[[ Extracted records, beginning ]]
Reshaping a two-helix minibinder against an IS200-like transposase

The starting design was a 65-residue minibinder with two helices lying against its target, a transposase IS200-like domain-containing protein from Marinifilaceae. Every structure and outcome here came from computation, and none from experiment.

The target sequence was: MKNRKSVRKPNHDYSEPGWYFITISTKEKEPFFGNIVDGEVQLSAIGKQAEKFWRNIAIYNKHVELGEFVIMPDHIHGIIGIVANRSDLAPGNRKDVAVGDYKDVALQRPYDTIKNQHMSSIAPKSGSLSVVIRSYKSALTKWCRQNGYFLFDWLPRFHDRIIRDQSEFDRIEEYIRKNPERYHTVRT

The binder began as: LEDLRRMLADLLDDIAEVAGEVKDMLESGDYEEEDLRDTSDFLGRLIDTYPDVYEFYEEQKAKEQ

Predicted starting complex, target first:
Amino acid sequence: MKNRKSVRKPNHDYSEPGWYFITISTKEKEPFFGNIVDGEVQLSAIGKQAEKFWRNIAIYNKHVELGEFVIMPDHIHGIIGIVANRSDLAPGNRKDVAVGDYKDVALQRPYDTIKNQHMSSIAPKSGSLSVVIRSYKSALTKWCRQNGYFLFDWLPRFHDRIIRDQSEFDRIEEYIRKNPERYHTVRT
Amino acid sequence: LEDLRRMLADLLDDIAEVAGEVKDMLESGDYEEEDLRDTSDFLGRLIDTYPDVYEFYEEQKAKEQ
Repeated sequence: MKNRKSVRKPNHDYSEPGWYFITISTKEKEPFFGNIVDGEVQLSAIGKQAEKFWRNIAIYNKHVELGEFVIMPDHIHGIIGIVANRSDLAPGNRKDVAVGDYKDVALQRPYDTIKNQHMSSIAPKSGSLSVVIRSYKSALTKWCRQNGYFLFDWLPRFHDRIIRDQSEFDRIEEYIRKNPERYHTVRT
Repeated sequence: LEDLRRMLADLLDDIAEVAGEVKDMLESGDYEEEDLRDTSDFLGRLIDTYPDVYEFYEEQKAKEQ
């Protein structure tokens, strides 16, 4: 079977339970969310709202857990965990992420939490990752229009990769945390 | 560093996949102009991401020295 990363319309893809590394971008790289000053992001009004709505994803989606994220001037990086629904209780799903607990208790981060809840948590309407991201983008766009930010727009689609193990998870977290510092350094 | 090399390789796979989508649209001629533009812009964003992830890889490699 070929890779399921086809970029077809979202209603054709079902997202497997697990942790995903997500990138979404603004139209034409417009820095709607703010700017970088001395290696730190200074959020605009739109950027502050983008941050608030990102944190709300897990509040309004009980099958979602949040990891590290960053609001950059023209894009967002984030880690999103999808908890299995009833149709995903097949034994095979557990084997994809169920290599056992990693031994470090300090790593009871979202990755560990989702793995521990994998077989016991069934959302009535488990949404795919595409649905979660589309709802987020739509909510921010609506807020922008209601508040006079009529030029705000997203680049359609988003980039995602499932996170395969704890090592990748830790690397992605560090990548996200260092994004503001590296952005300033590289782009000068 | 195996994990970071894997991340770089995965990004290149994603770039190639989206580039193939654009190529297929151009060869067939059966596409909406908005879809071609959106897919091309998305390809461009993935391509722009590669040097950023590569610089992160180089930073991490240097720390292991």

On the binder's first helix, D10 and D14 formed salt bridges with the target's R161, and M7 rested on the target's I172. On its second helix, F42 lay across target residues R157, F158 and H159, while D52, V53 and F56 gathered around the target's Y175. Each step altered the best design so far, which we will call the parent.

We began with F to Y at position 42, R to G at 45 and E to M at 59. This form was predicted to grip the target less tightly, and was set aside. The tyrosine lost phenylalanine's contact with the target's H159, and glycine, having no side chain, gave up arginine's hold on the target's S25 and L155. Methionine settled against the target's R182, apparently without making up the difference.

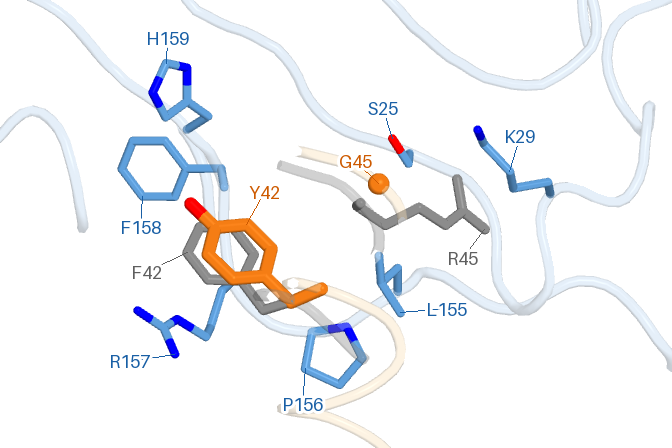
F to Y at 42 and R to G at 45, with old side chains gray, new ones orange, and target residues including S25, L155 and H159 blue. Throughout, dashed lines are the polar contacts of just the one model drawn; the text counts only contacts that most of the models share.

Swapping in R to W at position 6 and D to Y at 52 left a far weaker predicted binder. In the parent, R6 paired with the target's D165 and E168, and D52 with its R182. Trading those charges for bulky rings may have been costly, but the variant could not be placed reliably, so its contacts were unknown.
[[ Extracted records, end ]]
» **What you need to do**
For the word "starting", please say how many lines in the entries hold it, with only the number as the reply.

» **Solution**
2